Copy exactly the stretch of data below from the line with "HC p.Tyr103His + HC p.Leu105Arg near" through the line with "Q: And HC p.Val54Asp + LC p.Asn35Ser?", including both of those lines.

--------------------------------

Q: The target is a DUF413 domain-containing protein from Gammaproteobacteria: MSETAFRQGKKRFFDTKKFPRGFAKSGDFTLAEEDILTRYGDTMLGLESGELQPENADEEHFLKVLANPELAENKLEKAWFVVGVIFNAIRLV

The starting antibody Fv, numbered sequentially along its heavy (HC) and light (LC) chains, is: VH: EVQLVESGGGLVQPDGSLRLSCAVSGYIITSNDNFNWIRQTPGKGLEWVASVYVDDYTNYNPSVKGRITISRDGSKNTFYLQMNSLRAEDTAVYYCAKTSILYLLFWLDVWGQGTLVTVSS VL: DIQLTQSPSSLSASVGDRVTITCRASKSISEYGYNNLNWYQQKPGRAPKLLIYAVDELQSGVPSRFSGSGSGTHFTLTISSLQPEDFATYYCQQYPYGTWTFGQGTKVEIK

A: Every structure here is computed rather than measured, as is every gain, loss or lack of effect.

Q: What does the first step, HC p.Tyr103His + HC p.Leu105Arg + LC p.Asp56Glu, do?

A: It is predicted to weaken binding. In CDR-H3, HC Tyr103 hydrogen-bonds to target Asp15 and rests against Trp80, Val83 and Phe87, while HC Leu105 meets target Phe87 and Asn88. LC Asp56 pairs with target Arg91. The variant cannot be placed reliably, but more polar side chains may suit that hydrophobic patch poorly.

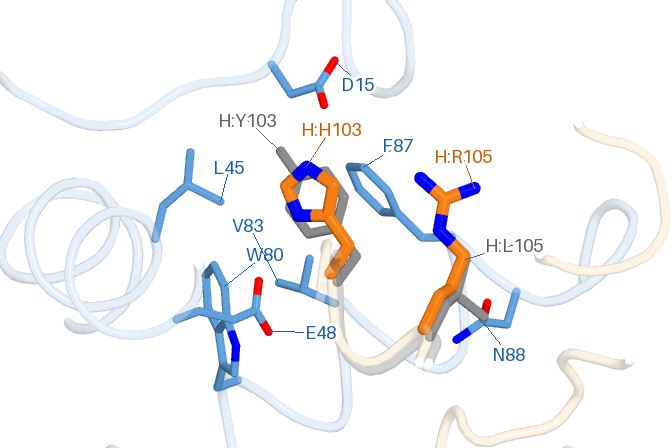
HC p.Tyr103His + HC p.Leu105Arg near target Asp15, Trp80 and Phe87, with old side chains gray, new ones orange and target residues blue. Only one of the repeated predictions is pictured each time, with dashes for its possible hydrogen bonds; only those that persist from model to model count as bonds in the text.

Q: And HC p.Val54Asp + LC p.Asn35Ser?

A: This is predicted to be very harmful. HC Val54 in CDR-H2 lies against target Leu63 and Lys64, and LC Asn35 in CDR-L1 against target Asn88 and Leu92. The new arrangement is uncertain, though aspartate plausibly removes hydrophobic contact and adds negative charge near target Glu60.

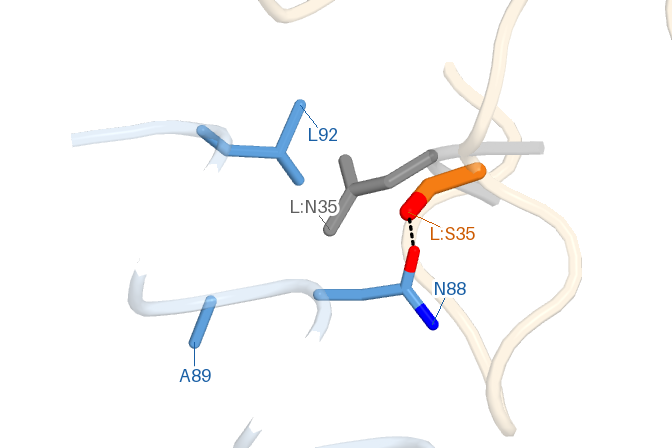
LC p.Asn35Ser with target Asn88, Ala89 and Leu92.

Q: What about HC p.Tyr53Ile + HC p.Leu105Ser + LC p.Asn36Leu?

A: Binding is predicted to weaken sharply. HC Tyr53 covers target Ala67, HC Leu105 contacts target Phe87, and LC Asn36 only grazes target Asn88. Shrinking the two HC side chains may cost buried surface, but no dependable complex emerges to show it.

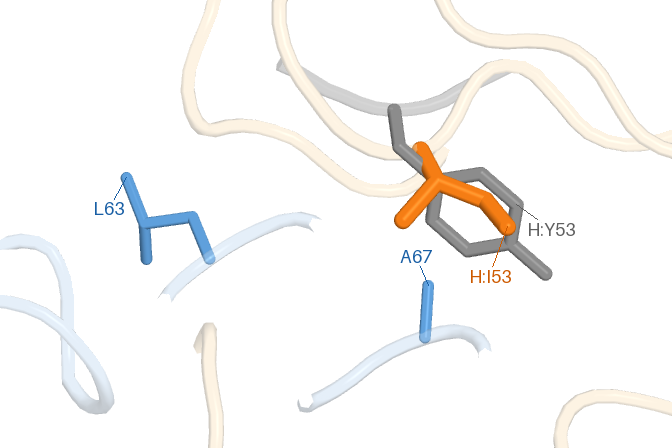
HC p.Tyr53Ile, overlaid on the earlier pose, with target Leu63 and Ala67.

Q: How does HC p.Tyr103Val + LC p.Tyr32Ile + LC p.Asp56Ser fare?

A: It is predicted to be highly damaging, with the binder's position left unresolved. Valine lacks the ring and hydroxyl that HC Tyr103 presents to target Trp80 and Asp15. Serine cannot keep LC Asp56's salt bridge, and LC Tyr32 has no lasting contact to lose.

--------------------------------

■ Response to this task ■
HC p.Tyr103His + HC p.Leu105Arg near target Asp15, Trp80 and Phe87, with old side chains gray, new ones orange and target residues blue. Only one of the repeated predictions is pictured each time, with dashes for its possible hydrogen bonds; only those that persist from model to model count as bonds in the text.

Q: And HC p.Val54Asp + LC p.Asn35Ser?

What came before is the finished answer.